Pictures must not appear in the copy. Reproduce exactly, and only, the lines from the one with "The combination L28→W" through the end of the data below.

%%

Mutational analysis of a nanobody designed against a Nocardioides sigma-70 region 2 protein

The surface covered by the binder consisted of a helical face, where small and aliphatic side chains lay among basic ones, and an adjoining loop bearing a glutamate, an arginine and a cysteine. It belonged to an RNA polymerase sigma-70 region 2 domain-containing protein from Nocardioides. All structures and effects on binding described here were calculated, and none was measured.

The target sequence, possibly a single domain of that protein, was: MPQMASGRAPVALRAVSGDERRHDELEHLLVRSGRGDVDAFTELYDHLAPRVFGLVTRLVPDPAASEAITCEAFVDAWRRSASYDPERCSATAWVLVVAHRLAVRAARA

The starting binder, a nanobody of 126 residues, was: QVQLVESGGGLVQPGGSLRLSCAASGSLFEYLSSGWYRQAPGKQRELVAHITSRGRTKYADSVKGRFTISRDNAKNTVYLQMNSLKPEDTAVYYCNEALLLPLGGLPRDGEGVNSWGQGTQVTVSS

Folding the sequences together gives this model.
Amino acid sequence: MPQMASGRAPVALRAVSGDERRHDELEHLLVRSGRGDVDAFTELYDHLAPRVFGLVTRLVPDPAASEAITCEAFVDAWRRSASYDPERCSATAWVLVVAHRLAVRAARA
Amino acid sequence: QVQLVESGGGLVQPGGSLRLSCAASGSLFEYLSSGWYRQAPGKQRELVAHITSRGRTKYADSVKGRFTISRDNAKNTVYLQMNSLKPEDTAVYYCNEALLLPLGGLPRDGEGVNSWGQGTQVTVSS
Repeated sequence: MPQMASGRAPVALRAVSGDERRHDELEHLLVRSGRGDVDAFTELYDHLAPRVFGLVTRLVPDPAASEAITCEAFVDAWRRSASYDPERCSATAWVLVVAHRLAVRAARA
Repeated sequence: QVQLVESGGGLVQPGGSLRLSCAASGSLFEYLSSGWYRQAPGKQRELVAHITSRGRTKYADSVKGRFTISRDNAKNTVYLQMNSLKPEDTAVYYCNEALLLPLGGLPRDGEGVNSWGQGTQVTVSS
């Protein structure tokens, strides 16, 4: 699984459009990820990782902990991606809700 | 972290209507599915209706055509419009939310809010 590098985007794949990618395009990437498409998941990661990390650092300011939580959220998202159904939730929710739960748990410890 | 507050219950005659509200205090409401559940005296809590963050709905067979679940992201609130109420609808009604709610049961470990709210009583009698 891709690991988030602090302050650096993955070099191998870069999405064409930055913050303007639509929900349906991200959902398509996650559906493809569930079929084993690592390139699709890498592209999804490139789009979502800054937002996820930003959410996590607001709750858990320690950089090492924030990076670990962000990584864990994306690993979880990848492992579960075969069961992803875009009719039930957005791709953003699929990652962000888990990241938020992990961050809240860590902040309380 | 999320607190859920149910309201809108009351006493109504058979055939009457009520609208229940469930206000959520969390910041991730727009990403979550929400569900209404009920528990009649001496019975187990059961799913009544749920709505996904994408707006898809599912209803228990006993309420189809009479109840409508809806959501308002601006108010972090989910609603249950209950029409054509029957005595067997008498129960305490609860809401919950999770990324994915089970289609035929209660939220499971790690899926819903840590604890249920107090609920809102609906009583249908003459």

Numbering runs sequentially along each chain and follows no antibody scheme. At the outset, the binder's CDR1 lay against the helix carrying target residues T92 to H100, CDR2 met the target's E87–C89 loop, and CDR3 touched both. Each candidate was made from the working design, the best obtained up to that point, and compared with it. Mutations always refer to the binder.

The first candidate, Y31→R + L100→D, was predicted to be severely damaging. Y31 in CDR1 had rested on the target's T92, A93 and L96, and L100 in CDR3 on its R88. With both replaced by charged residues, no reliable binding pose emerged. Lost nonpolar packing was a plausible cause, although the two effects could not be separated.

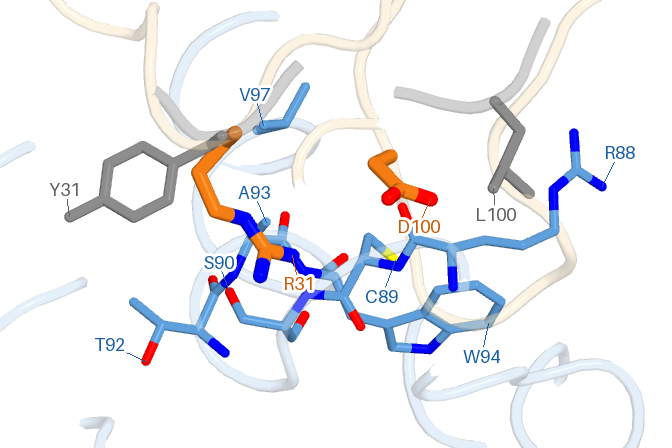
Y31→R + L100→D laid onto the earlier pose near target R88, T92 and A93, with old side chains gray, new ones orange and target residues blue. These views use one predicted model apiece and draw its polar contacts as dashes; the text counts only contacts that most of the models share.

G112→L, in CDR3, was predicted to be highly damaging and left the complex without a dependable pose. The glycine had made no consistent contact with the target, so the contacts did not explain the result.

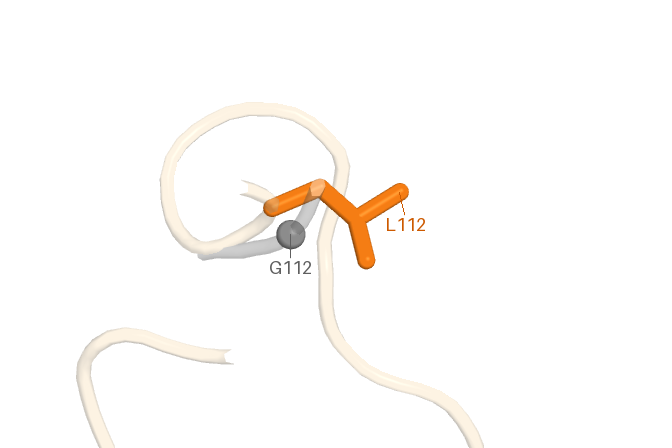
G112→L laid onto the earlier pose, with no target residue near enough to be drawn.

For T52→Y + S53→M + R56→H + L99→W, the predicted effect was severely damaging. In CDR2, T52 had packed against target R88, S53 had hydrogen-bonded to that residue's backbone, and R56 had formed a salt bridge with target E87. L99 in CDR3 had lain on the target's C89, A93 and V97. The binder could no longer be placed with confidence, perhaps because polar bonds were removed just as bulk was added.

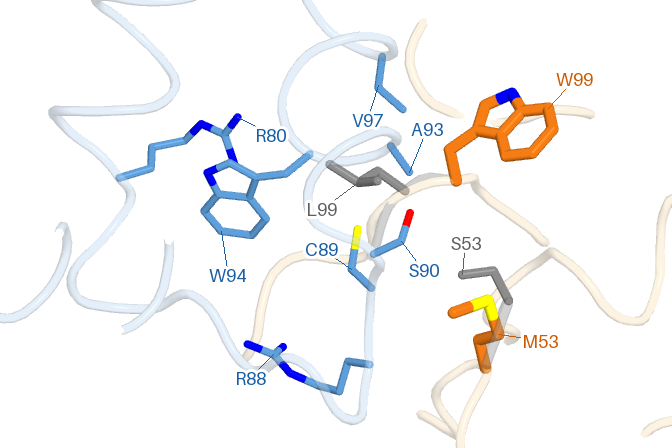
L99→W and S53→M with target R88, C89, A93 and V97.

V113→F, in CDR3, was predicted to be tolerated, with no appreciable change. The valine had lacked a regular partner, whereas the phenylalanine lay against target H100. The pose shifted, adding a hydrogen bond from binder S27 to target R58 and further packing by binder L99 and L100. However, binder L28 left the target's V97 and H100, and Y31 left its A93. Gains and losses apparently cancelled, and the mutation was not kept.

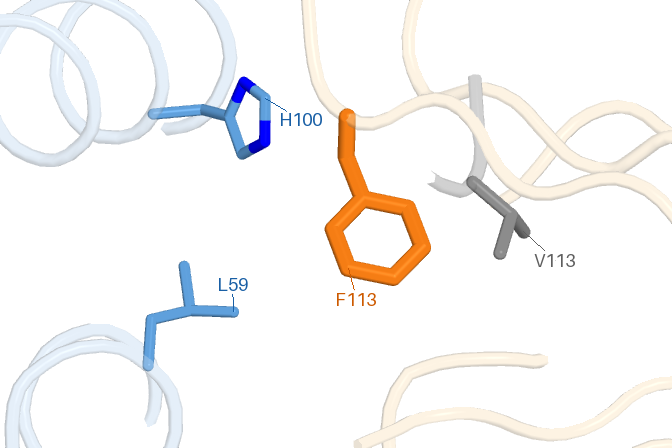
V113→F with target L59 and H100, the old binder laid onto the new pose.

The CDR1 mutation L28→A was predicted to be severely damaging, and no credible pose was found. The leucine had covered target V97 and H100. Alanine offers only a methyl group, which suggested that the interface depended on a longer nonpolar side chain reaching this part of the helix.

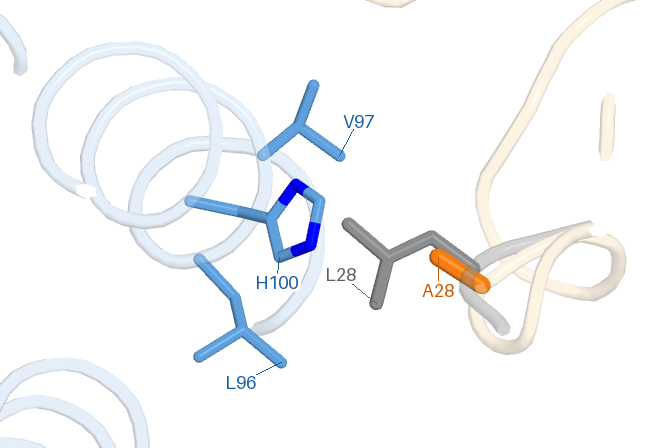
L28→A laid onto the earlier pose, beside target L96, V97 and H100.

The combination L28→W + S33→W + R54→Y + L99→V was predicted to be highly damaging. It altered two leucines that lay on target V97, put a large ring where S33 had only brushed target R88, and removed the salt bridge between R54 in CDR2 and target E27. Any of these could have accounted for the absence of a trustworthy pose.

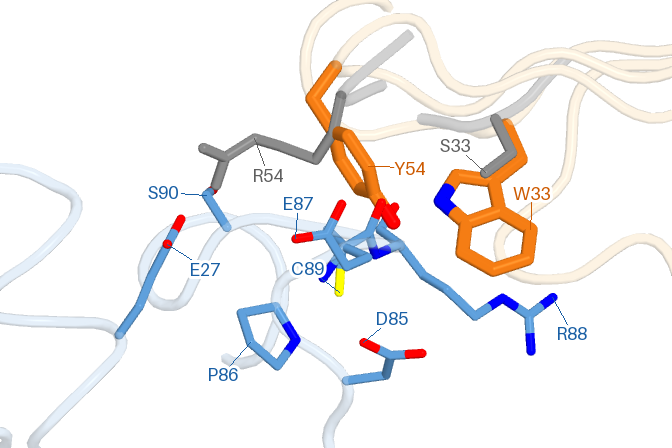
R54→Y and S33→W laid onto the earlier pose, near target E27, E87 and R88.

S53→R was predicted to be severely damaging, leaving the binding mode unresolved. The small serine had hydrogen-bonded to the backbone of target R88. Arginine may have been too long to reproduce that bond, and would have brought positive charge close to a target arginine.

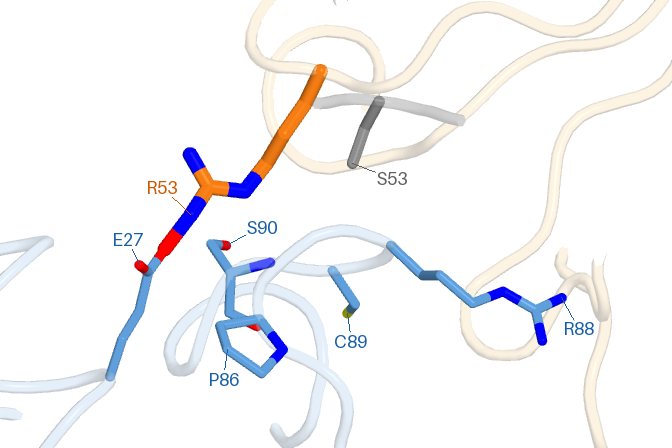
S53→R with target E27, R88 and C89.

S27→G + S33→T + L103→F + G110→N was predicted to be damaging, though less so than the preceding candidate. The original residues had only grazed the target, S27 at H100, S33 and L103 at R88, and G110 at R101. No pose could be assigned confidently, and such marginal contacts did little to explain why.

%%

### Exercise solution
The combination L28→W + S33→W + R54→Y + L99→V was predicted to be highly damaging. It altered two leucines that lay on target V97, put a large ring where S33 had only brushed target R88, and removed the salt bridge between R54 in CDR2 and target E27. Any of these could have accounted for the absence of a trustworthy pose.

R54→Y and S33→W laid onto the earlier pose, near target E27, E87 and R88.

S53→R was predicted to be severely damaging, leaving the binding mode unresolved. The small serine had hydrogen-bonded to the backbone of target R88. Arginine may have been too long to reproduce that bond, and would have brought positive charge close to a target arginine.

S53→R with target E27, R88 and C89.

S27→G + S33→T + L103→F + G110→N was predicted to be damaging, though less so than the preceding candidate. The original residues had only grazed the target, S27 at H100, S33 and L103 at R88, and G110 at R101. No pose could be assigned confidently, and such marginal contacts did little to explain why.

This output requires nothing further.